[[ Source data, beginning ]]

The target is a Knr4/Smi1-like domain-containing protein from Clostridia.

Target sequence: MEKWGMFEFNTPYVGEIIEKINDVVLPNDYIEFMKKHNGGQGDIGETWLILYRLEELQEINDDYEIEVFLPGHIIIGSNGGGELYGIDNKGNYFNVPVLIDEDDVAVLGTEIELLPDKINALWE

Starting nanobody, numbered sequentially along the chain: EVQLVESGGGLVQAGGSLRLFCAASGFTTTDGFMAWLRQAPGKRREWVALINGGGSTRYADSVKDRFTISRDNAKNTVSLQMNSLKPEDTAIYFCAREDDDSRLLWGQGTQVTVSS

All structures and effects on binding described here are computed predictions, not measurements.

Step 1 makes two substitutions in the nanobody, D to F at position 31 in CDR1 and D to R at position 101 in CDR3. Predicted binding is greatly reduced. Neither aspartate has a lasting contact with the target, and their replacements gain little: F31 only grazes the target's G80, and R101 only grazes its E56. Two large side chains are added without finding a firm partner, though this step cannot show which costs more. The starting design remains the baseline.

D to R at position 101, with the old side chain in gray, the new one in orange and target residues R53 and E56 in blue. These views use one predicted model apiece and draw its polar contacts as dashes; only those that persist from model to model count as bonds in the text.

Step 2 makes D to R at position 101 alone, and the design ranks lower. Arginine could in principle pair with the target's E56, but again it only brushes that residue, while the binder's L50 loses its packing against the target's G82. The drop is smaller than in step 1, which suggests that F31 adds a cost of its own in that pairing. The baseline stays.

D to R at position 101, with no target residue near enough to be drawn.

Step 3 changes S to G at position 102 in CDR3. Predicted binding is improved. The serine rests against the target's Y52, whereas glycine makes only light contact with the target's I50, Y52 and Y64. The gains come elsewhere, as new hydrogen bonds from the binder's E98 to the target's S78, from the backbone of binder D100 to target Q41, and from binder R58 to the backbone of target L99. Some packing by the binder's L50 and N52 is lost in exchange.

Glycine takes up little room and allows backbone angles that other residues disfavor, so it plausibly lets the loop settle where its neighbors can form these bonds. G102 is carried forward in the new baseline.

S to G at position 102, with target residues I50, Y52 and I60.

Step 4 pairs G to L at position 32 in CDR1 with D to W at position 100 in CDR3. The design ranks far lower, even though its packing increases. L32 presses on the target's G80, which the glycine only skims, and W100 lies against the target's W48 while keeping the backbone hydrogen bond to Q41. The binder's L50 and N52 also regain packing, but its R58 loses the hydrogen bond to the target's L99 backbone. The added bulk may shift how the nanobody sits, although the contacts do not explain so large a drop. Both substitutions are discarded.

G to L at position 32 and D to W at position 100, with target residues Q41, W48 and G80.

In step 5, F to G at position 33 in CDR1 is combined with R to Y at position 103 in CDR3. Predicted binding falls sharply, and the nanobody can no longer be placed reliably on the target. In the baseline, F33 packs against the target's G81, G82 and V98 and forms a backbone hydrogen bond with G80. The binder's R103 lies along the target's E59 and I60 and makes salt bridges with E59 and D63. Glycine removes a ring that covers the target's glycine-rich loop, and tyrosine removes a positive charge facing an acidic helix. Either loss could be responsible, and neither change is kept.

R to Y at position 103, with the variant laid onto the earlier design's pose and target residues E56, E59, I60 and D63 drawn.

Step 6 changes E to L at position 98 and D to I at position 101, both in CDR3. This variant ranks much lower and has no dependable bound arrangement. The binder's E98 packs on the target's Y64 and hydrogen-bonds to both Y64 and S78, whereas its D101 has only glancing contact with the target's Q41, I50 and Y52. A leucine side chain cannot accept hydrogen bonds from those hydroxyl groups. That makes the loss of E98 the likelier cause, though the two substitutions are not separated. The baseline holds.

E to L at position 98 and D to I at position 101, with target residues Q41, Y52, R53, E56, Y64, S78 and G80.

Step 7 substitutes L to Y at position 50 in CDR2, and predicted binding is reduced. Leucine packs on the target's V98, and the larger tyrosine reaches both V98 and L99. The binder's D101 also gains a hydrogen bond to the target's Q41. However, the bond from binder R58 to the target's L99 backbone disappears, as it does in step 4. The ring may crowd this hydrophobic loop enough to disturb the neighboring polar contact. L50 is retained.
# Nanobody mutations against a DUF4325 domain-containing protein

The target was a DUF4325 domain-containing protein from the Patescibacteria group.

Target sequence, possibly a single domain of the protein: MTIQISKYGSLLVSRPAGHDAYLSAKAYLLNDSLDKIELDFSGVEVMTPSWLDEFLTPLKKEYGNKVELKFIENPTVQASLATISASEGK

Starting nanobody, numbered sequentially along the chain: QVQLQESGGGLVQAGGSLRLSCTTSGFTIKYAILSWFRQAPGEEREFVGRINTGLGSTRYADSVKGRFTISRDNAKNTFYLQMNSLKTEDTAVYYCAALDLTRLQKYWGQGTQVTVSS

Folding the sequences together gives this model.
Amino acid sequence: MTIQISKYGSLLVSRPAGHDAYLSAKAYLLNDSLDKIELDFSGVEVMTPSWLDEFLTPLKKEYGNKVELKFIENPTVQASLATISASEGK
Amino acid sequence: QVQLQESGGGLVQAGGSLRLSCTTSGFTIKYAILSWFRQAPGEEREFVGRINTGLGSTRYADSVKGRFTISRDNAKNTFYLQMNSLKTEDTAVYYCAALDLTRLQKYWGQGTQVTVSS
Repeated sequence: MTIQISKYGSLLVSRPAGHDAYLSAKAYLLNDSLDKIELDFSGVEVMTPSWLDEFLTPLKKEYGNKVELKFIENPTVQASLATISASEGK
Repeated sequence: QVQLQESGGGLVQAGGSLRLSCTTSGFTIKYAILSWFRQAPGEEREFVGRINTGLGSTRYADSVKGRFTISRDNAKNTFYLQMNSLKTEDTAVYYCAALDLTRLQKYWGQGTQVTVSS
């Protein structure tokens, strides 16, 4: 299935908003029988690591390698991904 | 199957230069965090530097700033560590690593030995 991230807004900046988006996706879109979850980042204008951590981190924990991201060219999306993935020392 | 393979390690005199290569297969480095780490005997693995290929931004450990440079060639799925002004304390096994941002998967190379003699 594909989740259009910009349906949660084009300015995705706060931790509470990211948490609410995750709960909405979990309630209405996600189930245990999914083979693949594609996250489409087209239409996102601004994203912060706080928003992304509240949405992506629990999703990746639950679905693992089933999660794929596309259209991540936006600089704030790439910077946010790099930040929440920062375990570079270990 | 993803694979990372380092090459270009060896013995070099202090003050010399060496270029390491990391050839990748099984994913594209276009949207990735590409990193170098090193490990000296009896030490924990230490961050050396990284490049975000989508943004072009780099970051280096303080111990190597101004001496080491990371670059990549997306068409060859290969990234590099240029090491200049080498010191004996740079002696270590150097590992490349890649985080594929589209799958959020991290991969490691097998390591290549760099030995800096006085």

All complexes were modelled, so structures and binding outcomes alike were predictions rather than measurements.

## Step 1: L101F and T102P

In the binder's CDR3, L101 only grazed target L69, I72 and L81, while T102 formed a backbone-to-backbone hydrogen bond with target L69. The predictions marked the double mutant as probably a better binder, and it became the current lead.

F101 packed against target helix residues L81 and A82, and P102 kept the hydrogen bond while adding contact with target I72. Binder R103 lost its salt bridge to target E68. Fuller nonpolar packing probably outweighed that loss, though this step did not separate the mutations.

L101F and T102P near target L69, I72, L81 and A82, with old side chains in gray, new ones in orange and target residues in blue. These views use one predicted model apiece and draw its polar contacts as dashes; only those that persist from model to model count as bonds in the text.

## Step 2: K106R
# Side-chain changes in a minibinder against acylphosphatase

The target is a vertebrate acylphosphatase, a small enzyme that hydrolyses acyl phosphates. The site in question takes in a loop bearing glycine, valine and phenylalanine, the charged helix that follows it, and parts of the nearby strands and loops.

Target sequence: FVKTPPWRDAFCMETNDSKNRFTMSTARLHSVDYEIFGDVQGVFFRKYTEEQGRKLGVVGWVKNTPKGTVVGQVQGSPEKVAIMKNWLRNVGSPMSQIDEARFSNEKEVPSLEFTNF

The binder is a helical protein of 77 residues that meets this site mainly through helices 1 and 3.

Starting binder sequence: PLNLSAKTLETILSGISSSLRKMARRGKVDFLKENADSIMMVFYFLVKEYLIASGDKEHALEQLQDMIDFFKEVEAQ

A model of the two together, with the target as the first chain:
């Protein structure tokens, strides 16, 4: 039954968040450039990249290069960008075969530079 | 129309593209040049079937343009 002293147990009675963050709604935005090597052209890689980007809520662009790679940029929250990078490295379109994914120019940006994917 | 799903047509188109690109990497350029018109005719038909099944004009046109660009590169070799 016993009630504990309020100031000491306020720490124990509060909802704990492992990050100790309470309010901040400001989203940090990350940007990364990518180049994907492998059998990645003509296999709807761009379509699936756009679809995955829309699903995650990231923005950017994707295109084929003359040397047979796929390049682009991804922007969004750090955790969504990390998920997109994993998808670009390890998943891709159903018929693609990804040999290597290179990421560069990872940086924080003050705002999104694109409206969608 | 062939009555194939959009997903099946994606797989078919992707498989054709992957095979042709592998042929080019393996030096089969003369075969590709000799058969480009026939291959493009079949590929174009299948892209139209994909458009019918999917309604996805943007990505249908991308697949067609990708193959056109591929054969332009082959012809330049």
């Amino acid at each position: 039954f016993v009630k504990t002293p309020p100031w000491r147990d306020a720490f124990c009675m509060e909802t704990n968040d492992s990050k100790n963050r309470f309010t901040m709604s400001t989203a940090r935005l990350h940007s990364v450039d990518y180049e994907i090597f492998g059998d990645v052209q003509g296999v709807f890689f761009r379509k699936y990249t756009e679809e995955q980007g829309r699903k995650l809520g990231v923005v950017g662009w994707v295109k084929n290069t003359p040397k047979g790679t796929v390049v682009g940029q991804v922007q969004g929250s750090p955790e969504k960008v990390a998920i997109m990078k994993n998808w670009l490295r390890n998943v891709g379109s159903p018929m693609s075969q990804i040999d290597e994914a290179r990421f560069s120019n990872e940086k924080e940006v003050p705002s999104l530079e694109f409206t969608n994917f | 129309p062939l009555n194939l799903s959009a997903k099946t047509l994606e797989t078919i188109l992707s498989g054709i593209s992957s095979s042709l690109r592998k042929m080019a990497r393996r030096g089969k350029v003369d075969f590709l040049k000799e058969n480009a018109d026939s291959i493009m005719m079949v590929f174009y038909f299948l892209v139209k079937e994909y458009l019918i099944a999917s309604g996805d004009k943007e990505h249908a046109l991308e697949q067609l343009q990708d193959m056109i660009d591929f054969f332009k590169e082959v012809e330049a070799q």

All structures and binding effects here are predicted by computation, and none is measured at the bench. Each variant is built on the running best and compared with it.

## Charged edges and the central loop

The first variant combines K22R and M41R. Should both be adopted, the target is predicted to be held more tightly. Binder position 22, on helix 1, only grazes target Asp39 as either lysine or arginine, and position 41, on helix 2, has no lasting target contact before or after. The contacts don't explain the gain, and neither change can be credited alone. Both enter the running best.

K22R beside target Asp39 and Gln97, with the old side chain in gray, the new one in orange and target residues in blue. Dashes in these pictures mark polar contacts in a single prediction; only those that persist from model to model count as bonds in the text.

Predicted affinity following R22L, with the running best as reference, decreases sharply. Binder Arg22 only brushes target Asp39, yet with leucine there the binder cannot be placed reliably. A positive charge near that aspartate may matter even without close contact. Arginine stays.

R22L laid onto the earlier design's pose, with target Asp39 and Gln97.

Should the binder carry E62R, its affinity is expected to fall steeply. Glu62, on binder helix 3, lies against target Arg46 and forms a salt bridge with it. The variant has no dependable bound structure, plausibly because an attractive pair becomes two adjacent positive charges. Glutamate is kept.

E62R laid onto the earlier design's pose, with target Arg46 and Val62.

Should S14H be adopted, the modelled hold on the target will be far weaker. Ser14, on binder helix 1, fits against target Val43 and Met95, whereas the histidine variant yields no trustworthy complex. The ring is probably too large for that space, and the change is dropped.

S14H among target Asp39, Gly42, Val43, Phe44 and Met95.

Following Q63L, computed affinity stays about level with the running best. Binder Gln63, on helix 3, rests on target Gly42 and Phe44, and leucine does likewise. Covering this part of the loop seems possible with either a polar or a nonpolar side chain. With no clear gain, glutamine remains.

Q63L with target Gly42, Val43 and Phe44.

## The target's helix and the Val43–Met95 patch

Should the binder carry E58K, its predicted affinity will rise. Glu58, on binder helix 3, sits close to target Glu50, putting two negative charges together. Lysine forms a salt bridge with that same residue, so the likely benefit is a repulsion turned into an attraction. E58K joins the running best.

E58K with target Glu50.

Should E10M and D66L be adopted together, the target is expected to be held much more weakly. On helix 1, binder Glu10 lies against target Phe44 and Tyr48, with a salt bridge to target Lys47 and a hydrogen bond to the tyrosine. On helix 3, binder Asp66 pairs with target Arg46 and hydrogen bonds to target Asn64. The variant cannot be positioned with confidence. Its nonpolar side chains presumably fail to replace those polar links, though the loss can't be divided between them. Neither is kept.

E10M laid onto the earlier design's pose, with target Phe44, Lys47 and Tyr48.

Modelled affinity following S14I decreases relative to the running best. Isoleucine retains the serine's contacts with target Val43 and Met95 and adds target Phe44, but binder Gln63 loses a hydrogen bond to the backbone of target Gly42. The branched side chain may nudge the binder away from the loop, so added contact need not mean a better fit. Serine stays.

[[ Source data, end ]]

If a line above holds the string "stays", copy it out.

Step 2 makes D to R at position 101 alone, and the design ranks lower. Arginine could in principle pair with the target's E56, but again it only brushes that residue, while the binder's L50 loses its packing against the target's G82. The drop is smaller than in step 1, which suggests that F31 adds a cost of its own in that pairing. The baseline stays.
Predicted affinity following R22L, with the running best as reference, decreases sharply. Binder Arg22 only brushes target Asp39, yet with leucine there the binder cannot be placed reliably. A positive charge near that aspartate may matter even without close contact. Arginine stays.
Following Q63L, computed affinity stays about level with the running best. Binder Gln63, on helix 3, rests on target Gly42 and Phe44, and leucine does likewise. Covering this part of the loop seems possible with either a polar or a nonpolar side chain. With no clear gain, glutamine remains.
Modelled affinity following S14I decreases relative to the running best. Isoleucine retains the serine's contacts with target Val43 and Met95 and adds target Phe44, but binder Gln63 loses a hydrogen bond to the backbone of target Gly42. The branched side chain may nudge the binder away from the loop, so added contact need not mean a better fit. Serine stays.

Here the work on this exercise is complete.